### TASK PROMPT
Once you have counted the lines below that contain "bundle", give that number and nothing else.

--- DATASET RECORDS Enclosed Below ---

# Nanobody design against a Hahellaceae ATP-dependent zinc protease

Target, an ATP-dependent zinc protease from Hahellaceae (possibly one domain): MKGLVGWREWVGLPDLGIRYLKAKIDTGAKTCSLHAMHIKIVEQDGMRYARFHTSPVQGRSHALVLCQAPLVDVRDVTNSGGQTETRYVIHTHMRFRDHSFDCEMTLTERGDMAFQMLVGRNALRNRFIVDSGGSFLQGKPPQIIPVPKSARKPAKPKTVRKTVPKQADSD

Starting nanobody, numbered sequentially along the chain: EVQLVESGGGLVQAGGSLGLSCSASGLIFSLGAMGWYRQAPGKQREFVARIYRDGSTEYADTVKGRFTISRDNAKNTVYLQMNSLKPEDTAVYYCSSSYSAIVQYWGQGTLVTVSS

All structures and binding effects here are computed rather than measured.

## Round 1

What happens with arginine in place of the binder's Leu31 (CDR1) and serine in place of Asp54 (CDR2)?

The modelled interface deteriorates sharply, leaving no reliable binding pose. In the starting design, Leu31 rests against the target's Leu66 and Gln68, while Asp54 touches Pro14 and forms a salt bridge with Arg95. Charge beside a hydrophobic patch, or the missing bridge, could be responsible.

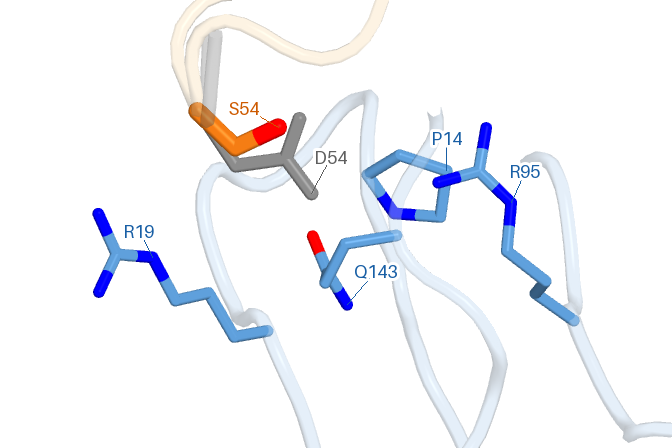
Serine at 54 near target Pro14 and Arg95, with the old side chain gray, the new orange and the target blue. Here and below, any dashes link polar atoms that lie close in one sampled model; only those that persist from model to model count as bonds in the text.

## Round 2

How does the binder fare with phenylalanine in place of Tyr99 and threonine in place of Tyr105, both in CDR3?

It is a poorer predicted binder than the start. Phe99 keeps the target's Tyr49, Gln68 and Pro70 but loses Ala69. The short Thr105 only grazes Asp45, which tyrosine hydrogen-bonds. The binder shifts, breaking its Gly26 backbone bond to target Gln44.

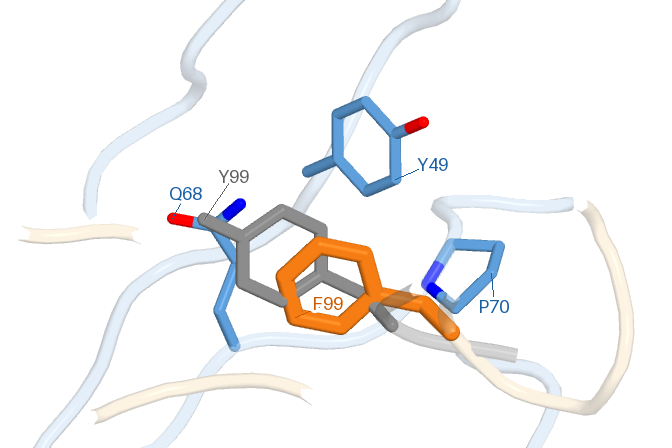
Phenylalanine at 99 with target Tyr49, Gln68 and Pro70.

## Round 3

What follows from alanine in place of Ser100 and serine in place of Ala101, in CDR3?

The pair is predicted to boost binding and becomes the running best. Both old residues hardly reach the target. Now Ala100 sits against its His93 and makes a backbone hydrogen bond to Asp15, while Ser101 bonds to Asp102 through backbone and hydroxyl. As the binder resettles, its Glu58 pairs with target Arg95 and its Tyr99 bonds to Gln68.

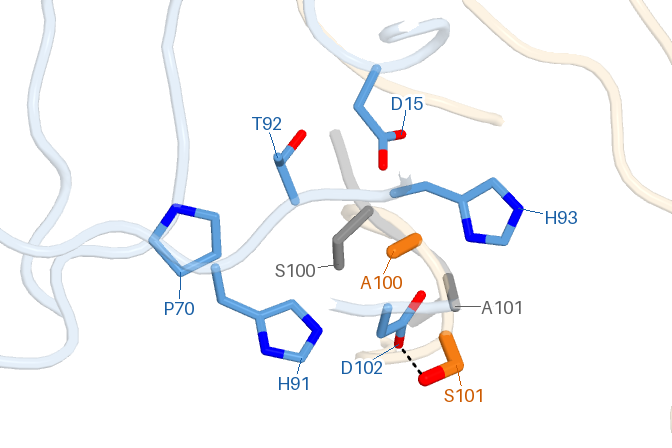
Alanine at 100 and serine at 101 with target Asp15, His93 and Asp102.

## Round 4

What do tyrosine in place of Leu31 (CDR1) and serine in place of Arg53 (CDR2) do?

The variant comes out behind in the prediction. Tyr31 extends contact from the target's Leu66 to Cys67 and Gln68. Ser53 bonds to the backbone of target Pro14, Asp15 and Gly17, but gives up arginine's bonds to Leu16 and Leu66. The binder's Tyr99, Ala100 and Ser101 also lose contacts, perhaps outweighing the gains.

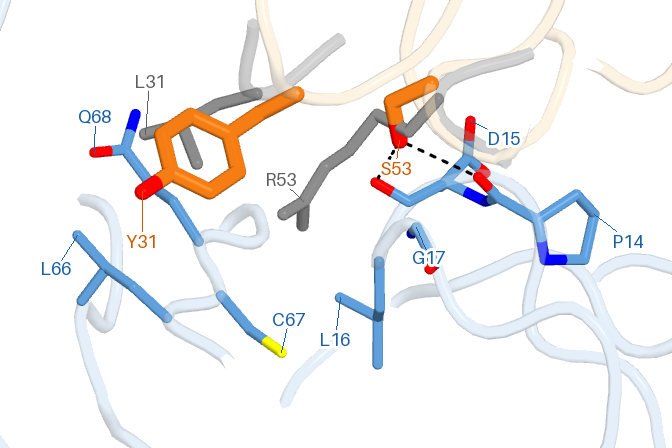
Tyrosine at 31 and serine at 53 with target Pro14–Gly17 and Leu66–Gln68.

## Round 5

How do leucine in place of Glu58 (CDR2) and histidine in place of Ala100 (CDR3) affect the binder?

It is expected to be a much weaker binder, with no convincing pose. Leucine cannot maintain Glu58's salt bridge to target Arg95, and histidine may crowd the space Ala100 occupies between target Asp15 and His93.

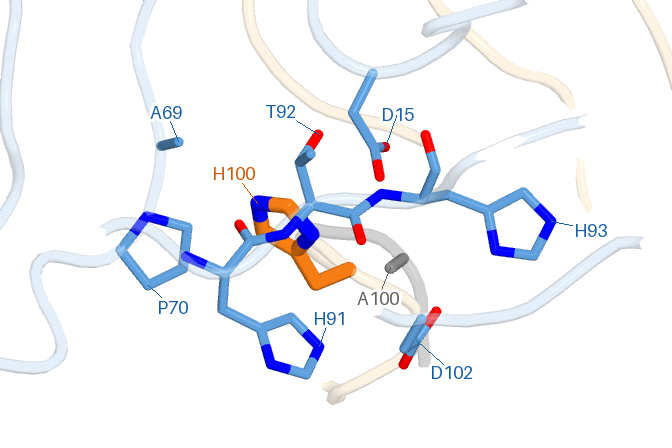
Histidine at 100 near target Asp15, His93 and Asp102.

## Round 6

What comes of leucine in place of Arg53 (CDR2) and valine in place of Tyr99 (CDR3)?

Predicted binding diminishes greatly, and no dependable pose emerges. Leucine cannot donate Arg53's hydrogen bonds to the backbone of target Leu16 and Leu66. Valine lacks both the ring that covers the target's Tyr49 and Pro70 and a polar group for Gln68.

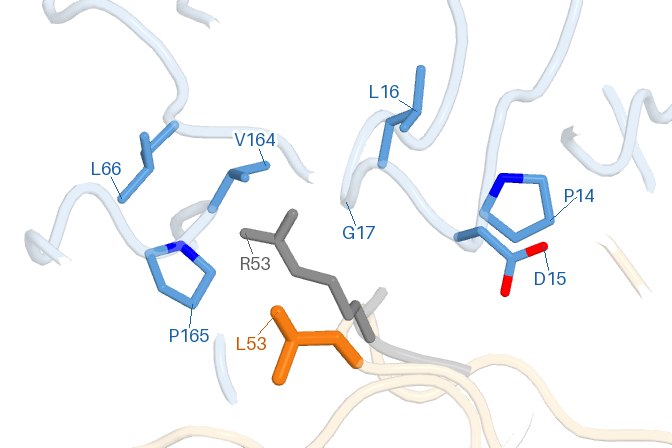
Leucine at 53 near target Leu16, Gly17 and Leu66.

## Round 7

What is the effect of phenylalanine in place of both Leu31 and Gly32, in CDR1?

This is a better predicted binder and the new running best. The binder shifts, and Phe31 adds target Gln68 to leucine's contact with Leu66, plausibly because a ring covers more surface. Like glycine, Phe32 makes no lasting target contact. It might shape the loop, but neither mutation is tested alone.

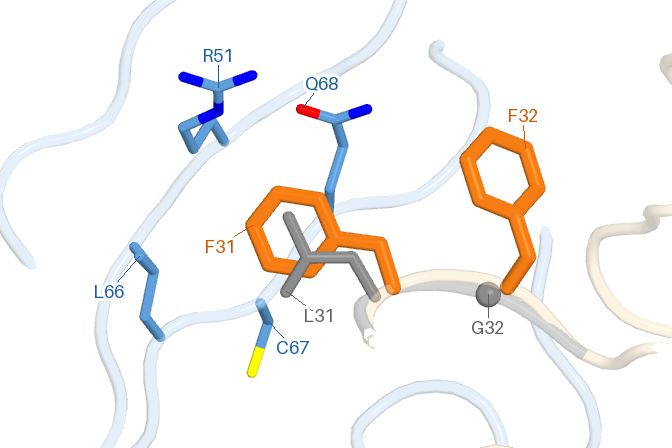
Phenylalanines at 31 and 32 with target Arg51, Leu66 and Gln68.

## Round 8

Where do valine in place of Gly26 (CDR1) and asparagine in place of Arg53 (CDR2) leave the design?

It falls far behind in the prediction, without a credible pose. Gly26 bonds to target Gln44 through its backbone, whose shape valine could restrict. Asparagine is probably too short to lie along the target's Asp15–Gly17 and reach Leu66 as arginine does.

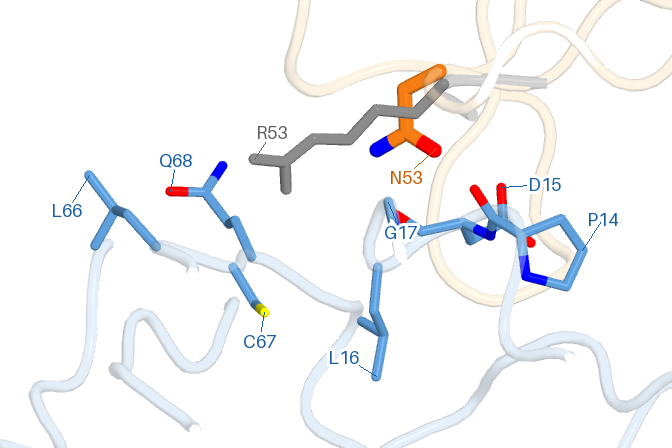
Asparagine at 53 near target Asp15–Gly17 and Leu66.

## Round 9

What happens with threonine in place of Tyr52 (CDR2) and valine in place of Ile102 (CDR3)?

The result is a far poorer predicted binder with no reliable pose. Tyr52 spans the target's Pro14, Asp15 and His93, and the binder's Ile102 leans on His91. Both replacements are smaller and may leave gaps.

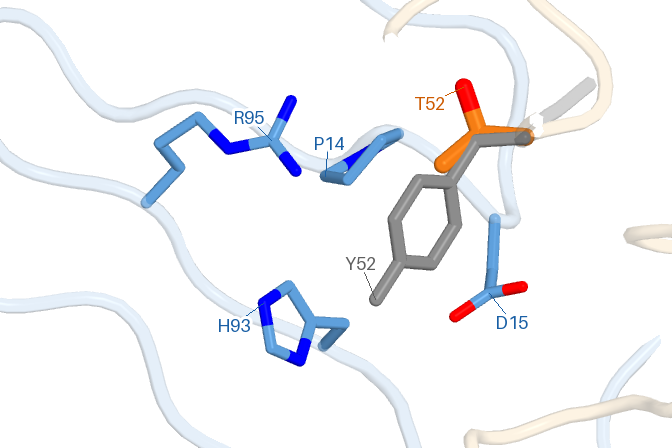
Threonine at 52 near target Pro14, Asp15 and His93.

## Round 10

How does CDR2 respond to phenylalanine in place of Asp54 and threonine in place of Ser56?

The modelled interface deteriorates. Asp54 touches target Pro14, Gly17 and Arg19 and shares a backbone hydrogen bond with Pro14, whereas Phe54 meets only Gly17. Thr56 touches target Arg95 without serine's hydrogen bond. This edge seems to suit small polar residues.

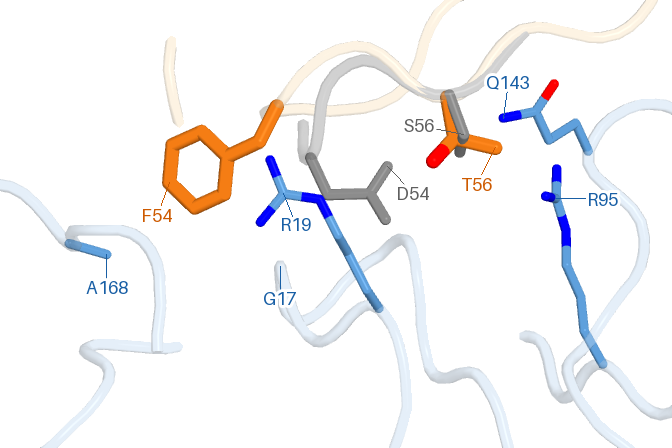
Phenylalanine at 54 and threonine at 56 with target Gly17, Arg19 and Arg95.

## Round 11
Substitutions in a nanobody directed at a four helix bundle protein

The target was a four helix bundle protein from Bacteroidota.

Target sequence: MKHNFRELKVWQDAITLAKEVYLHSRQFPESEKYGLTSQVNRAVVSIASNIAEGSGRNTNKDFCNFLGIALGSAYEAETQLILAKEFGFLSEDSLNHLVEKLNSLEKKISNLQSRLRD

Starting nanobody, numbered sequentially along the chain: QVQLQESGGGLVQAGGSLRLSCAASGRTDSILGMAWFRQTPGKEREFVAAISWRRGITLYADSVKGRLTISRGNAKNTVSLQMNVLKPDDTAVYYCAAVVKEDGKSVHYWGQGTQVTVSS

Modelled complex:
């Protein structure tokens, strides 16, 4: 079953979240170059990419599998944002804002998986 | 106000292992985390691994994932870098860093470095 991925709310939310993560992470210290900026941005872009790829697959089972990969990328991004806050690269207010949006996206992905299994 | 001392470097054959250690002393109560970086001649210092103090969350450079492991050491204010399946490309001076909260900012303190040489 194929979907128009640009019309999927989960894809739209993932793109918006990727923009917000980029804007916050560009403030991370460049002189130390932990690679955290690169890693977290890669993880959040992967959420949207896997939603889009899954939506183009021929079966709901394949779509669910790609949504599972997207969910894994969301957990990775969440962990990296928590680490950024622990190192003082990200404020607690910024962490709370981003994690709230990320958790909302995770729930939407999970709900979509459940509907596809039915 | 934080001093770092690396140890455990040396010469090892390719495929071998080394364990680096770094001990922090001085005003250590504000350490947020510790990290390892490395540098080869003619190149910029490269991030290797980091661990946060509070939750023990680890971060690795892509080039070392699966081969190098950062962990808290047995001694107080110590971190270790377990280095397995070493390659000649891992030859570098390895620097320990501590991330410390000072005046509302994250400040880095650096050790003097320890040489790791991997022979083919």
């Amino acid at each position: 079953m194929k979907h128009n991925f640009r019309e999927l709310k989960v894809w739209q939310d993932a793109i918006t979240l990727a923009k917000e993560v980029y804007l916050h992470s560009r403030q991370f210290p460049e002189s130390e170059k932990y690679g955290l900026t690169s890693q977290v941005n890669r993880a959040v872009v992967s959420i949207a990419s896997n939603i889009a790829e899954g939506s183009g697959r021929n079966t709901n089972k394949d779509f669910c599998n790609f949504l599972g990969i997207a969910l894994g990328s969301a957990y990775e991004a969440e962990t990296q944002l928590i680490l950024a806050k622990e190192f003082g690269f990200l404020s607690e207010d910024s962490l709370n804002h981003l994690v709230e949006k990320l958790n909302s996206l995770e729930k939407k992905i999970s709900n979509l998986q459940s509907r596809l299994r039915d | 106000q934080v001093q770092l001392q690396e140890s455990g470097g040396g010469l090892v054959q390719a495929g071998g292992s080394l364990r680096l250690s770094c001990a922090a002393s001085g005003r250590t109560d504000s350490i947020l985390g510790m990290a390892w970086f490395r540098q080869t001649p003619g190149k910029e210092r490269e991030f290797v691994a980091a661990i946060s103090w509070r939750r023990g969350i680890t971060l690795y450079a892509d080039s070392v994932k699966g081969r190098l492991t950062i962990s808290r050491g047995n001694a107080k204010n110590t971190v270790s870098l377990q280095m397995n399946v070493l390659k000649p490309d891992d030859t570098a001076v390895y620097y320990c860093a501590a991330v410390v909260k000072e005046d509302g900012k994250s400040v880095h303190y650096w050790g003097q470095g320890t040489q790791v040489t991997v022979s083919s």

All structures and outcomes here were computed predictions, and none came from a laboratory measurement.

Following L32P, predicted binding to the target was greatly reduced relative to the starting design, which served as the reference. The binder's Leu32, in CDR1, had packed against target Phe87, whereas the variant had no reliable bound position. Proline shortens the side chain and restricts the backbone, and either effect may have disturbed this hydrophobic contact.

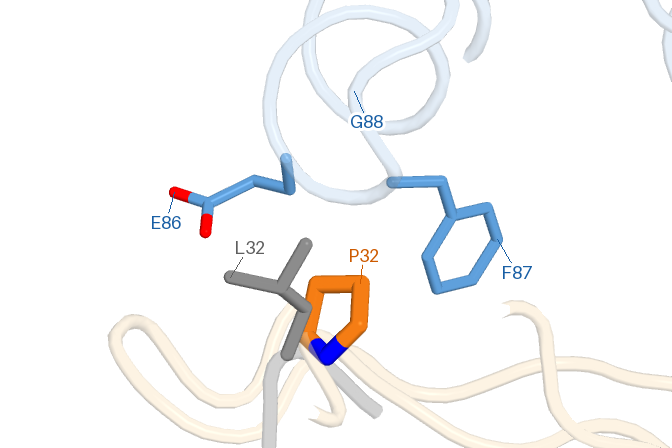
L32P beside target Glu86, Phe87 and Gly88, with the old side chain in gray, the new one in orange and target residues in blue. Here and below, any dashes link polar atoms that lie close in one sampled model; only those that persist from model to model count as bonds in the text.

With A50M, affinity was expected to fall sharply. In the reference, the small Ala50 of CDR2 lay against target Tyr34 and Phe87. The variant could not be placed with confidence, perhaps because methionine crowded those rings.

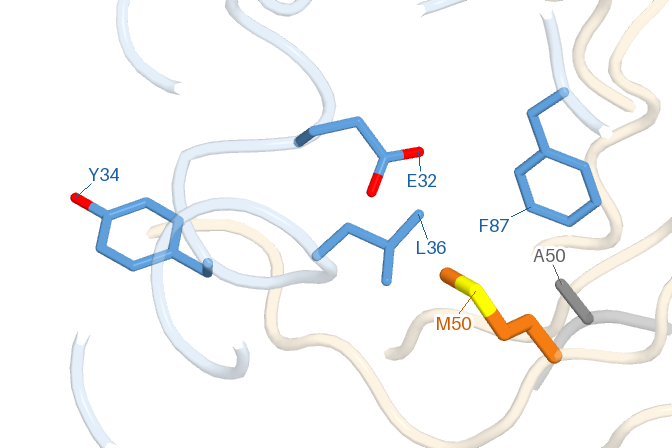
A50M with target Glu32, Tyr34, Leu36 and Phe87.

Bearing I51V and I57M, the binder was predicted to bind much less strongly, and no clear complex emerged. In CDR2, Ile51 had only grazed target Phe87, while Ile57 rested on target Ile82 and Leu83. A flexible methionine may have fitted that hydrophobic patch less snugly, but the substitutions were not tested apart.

--- End of Enclosed DATASET RECORDS ---

### FINISHED EXERCISE
2